Butterflies enjoy dill, parsley, mint, and lavender plants, which they find particularly tasty. Butterflies have a long slender tongue called a proboscis that they use to sip nectar from flowers.
A butterfly uses its proboscis much like we use a straw for drinking the liquid. In order to do this, a butterfly uses muscles located near the base of its antennae to open and close its proboscis.
Butterflies are often seen on lavender plants in the summertime sipping nectar from the pretty purple flowers. Lavender is also easy to grow and maintains its beauty throughout the summer, making it a great plant for attracting butterflies.
What butterflies are attracted to lavender?
Among other types of butterflies, these two are mainly attracted to lavender: Horace’s Duskywing and the Western Tiger Swallowtail.
The Horace’s Duskywing (Erynnis Horatius) is one that uses lavender as a host plant.
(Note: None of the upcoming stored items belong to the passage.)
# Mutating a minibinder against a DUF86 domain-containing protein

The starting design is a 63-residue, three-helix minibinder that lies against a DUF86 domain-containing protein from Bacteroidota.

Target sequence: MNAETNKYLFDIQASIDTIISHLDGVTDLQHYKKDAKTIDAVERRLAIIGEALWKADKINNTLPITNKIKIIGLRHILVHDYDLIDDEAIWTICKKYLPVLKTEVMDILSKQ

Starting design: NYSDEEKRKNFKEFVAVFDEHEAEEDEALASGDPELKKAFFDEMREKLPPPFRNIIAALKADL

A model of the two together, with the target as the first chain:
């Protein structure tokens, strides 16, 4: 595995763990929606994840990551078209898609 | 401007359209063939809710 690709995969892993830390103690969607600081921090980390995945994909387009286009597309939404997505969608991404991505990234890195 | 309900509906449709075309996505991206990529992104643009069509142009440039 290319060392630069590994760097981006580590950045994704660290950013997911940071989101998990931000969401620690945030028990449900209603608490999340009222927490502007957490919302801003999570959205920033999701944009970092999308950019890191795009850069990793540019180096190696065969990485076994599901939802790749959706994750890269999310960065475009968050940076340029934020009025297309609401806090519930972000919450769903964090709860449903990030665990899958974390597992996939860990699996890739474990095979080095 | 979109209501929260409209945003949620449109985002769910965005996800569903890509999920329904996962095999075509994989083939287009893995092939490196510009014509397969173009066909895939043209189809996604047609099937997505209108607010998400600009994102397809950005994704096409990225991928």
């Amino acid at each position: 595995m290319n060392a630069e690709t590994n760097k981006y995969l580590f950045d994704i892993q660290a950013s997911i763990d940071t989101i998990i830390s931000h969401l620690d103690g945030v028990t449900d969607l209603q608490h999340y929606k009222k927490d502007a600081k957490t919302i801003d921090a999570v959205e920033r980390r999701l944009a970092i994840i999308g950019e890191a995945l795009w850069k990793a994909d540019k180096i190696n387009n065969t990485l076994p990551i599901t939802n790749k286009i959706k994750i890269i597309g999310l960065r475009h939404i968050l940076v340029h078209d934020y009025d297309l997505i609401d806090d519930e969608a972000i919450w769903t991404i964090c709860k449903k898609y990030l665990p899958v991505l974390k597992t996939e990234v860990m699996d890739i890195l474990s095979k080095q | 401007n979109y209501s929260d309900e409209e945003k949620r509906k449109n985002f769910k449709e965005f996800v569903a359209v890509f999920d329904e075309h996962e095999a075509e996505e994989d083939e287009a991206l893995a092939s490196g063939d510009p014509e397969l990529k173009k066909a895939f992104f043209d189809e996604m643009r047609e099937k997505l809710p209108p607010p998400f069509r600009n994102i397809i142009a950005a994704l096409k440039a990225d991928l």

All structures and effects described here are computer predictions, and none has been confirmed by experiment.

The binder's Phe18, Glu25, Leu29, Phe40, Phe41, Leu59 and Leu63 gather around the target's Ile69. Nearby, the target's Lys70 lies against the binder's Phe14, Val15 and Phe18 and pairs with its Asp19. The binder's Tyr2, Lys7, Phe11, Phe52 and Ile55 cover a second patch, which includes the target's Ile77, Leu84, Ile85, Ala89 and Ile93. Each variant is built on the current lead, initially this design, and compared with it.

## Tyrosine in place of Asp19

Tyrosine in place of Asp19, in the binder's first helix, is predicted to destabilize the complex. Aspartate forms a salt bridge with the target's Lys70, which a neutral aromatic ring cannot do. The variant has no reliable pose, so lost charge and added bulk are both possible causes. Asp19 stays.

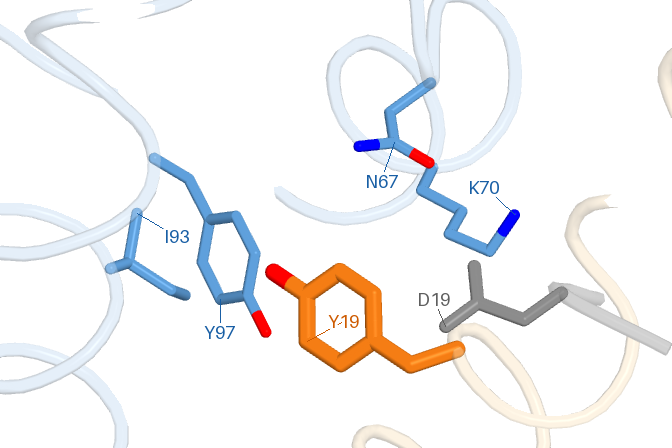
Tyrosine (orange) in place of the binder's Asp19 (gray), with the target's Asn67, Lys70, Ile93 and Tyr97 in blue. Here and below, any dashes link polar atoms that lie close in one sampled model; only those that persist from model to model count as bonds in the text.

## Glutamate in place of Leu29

This means that this species of butterfly will lay their eggs on, or very near, a lavender plant. The egg-laying female will pick out a place on the plant where her caterpillars will have enough food to eat once they hatch.
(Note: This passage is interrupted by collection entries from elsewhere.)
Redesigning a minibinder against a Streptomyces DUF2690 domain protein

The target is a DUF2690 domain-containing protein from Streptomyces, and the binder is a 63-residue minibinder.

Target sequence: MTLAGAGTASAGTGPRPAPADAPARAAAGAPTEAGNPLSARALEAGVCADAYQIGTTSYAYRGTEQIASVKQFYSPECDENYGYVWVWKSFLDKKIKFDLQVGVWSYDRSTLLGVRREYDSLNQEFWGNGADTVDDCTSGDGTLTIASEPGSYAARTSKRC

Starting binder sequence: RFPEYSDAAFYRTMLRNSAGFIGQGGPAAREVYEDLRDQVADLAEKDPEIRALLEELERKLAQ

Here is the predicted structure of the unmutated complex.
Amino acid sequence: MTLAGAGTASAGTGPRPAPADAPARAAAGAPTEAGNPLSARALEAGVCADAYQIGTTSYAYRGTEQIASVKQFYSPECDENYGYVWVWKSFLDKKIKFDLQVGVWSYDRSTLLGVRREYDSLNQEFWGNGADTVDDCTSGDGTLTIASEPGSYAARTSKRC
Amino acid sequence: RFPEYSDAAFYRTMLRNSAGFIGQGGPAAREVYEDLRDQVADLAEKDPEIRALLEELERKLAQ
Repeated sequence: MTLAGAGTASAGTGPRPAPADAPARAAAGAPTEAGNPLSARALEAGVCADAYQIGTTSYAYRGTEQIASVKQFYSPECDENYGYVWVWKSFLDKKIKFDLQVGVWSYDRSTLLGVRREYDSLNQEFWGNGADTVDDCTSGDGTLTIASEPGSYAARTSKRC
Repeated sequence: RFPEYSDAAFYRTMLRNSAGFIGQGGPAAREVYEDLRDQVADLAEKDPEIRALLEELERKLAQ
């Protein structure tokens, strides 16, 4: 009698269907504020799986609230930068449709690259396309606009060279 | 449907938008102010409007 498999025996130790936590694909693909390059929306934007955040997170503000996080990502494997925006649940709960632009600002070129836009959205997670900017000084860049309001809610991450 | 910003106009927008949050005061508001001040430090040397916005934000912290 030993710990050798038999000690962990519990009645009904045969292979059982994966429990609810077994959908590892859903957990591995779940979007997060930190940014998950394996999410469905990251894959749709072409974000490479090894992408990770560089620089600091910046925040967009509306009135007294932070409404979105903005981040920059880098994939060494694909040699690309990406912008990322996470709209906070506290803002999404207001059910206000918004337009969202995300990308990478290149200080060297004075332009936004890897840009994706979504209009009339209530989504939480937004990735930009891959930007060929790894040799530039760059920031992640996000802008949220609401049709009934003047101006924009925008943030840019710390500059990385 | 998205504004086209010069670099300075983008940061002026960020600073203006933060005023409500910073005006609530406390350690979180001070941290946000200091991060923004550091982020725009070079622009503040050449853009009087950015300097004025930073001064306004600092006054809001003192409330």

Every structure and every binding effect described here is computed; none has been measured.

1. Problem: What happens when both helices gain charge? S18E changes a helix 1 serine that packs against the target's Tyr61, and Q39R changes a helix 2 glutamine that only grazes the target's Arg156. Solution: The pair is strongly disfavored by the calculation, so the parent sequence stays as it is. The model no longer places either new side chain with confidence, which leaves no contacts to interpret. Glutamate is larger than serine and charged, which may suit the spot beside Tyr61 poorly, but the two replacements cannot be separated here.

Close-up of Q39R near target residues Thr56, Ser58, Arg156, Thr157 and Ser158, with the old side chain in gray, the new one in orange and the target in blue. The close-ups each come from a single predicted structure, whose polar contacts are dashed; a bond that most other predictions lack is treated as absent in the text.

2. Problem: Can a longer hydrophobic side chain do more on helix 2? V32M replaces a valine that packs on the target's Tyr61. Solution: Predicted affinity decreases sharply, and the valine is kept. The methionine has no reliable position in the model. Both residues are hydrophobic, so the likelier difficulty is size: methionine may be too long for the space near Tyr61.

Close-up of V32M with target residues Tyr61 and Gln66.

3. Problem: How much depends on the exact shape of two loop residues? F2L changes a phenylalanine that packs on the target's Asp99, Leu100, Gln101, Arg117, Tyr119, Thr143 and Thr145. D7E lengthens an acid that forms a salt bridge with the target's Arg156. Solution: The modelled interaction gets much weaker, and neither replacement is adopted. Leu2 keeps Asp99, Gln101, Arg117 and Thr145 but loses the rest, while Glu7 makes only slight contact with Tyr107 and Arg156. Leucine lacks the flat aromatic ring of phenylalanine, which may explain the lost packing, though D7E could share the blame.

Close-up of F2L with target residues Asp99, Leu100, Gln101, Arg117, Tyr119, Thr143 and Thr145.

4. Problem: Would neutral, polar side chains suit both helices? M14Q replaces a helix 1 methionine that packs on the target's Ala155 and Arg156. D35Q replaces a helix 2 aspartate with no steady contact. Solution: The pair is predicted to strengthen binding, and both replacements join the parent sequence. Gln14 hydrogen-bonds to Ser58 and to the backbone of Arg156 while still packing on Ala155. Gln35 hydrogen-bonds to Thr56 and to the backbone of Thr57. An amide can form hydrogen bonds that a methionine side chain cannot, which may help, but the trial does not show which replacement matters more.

Why do white butterflies like lavender?
Butterflies are attracted to lavender plants for the same reason they are attracted to most flowers: nectar. The flowers of the lavender plant produce a sweet, sugary nectar that butterflies can sip using their long, coiled proboscis. Butterflies also like the color and fragrance of lavender plants.
The lavender plant is a flowering shrub that produces many small flower clusters on upright spikes. The flower clusters are dense with tiny individual blooms, which makes them an appealing source of nectar for butterflies.
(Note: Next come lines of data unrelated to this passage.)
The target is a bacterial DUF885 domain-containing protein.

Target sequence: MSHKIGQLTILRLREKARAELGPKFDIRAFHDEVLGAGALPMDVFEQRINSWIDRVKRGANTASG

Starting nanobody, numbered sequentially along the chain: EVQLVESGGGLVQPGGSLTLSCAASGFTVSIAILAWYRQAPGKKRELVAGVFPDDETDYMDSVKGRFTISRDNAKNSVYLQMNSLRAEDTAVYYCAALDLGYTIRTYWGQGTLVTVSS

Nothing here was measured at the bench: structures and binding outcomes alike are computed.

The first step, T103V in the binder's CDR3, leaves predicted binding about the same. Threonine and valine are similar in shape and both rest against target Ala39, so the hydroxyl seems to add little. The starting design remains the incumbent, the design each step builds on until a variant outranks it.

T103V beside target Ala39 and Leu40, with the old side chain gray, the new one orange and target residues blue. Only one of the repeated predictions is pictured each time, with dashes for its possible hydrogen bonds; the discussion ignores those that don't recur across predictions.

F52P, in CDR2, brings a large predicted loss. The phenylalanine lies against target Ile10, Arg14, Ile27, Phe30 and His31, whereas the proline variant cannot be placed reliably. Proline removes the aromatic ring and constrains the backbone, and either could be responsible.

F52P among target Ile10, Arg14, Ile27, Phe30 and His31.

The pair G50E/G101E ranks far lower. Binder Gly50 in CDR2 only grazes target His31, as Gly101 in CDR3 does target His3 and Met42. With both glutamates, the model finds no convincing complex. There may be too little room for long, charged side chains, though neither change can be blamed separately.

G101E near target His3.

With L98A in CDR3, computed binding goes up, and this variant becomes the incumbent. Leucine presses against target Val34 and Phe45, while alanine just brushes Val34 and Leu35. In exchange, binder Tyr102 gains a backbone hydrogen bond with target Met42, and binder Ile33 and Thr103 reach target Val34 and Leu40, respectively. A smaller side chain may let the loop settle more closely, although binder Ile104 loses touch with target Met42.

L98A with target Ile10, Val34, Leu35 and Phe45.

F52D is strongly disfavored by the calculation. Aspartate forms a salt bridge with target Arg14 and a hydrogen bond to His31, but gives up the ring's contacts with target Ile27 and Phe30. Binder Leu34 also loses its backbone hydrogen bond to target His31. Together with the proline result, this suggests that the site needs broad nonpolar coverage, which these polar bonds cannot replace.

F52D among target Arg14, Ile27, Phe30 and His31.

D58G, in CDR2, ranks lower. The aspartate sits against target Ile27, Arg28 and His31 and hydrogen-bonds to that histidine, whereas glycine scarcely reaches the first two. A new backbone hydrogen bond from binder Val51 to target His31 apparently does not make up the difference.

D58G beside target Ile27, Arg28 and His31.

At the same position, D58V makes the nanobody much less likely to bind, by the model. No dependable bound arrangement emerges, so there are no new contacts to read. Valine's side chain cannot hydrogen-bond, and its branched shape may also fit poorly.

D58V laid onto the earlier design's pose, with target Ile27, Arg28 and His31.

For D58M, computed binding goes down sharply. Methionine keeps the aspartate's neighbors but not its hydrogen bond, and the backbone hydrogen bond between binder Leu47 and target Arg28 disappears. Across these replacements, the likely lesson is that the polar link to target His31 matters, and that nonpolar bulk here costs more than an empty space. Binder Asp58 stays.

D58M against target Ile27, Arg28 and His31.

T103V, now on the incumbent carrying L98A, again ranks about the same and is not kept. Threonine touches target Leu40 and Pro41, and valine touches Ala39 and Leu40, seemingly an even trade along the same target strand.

Do butterflies eat lavender?
Butterflies do eat lavender; they are just very picky. They often prefer to sip from the flowers in the morning and before dusk. Butterflies drink nectar through their tongues which act like straws.
Do monarch butterflies like lavender?
Monarch butterflies (Danaus plexippus) are native throughout most of the United States and Mexico. The adult butterflies feed on a variety of nectar-producing flowers, including lavender blooms. However, the female monarch butterfly prefers to lay her eggs on milkweed plants (Asclepias spp.) rather than lavender plants, so even if lavender attracts monarchs, it is not an optimal plant for them.
Lavender flowers attract adult monarch butterflies because they are full of nectar and contain nepetalactone, which is a chemical that monarchs find attractive.
Lavender flowers also contain other chemicals that attract parasitic wasps and predatory insects, which the monarch butterfly will use as a warning mechanism to avoid these areas. These wasps and insects can be attracted to the same nectar found in lavender flowers.
The female monarch butterfly prefers to lay her eggs on milkweed rather than lavender because this is the only food source for the caterpillars. Milkweed contains cardenolide aglycones that serve as a protective mechanism against predators by making it distasteful to them. Caterpillars do not have an alternative food source and need to eat milk.
In conclusion, Butterflies love lavender and will often be drawn to the scent. Putting a branch of lavender in your garden is a surefire way to attract them, especially if you live in an area where they are in abundance. Some butterfly farms will even grow large fields of it, which help draw butterflies from far-off places.